#### How to complete this task
Each line from the beginning of the data below through the line containing "The predicted pose" should be repeated exactly, please.

[Saved data entries]
= = = =

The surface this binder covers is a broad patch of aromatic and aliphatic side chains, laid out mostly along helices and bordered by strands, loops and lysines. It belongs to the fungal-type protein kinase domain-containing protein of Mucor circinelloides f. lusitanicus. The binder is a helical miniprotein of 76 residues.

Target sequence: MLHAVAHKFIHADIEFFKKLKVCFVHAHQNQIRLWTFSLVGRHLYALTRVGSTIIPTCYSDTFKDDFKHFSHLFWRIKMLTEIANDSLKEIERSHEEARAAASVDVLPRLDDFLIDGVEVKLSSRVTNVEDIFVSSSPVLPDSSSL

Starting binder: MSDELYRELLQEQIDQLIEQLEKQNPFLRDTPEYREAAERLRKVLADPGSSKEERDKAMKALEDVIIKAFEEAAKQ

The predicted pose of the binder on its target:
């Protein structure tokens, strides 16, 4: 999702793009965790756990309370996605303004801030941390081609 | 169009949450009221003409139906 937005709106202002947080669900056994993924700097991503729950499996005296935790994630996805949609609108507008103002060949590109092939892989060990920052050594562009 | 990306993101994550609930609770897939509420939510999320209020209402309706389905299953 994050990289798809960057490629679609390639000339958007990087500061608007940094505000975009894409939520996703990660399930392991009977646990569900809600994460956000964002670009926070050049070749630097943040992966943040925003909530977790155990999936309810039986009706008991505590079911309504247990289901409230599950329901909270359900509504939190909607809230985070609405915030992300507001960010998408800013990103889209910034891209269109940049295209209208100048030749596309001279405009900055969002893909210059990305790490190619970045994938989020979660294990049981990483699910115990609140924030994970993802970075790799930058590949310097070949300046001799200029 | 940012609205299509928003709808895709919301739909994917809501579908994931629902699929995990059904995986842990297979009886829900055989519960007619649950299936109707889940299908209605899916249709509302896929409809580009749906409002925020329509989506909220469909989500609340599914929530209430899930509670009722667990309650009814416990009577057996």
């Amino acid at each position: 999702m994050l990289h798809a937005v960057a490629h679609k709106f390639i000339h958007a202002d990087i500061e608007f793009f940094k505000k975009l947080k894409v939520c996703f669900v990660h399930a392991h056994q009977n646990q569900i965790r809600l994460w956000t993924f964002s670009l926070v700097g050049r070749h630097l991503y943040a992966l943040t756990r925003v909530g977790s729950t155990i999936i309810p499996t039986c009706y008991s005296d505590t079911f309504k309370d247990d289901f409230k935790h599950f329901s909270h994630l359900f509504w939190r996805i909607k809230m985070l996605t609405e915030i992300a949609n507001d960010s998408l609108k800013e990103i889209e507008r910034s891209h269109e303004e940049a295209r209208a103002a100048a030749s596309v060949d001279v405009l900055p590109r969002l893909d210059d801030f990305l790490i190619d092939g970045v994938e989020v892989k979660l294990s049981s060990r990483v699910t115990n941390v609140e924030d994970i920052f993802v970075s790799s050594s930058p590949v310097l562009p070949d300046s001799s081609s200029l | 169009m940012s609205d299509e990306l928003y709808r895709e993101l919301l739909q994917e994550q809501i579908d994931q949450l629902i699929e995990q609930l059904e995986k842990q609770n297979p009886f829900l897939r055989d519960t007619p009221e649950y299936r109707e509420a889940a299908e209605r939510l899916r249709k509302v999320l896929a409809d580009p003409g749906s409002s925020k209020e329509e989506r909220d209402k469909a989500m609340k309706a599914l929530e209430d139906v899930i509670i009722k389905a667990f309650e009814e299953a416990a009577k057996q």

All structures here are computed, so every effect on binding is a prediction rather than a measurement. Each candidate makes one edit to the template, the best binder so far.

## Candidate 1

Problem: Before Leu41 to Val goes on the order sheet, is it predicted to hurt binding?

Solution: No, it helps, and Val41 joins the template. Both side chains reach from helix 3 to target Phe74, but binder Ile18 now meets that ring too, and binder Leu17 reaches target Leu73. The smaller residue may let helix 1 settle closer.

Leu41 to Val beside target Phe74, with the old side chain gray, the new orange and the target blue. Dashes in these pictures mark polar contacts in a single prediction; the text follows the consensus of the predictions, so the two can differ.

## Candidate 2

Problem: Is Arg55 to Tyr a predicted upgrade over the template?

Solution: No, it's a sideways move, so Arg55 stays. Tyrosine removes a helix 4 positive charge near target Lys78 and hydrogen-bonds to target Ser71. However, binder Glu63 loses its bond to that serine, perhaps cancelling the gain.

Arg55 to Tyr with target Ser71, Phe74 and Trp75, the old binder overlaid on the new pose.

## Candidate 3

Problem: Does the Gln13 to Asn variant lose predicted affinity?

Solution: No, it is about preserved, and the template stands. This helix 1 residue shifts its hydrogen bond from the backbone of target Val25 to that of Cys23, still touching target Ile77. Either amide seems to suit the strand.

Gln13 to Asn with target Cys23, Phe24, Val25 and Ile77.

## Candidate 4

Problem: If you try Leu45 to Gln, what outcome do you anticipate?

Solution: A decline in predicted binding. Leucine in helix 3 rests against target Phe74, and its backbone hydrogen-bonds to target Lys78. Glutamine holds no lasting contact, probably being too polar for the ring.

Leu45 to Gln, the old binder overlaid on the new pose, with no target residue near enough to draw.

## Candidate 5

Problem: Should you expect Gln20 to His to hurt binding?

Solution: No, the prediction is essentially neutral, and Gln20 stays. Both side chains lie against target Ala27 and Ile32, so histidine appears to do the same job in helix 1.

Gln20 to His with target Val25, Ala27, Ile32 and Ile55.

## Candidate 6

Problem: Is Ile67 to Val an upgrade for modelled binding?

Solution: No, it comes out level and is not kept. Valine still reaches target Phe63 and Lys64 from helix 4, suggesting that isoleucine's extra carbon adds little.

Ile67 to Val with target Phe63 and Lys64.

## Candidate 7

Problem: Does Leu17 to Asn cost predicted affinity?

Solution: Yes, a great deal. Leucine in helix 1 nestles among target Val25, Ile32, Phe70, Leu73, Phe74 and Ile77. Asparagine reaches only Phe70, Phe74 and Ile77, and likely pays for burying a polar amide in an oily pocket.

= = = =

#### Solution below
The surface this binder covers is a broad patch of aromatic and aliphatic side chains, laid out mostly along helices and bordered by strands, loops and lysines. It belongs to the fungal-type protein kinase domain-containing protein of Mucor circinelloides f. lusitanicus. The binder is a helical miniprotein of 76 residues.

Target sequence: MLHAVAHKFIHADIEFFKKLKVCFVHAHQNQIRLWTFSLVGRHLYALTRVGSTIIPTCYSDTFKDDFKHFSHLFWRIKMLTEIANDSLKEIERSHEEARAAASVDVLPRLDDFLIDGVEVKLSSRVTNVEDIFVSSSPVLPDSSSL

Starting binder: MSDELYRELLQEQIDQLIEQLEKQNPFLRDTPEYREAAERLRKVLADPGSSKEERDKAMKALEDVIIKAFEEAAKQ

The predicted pose of the binder on its target:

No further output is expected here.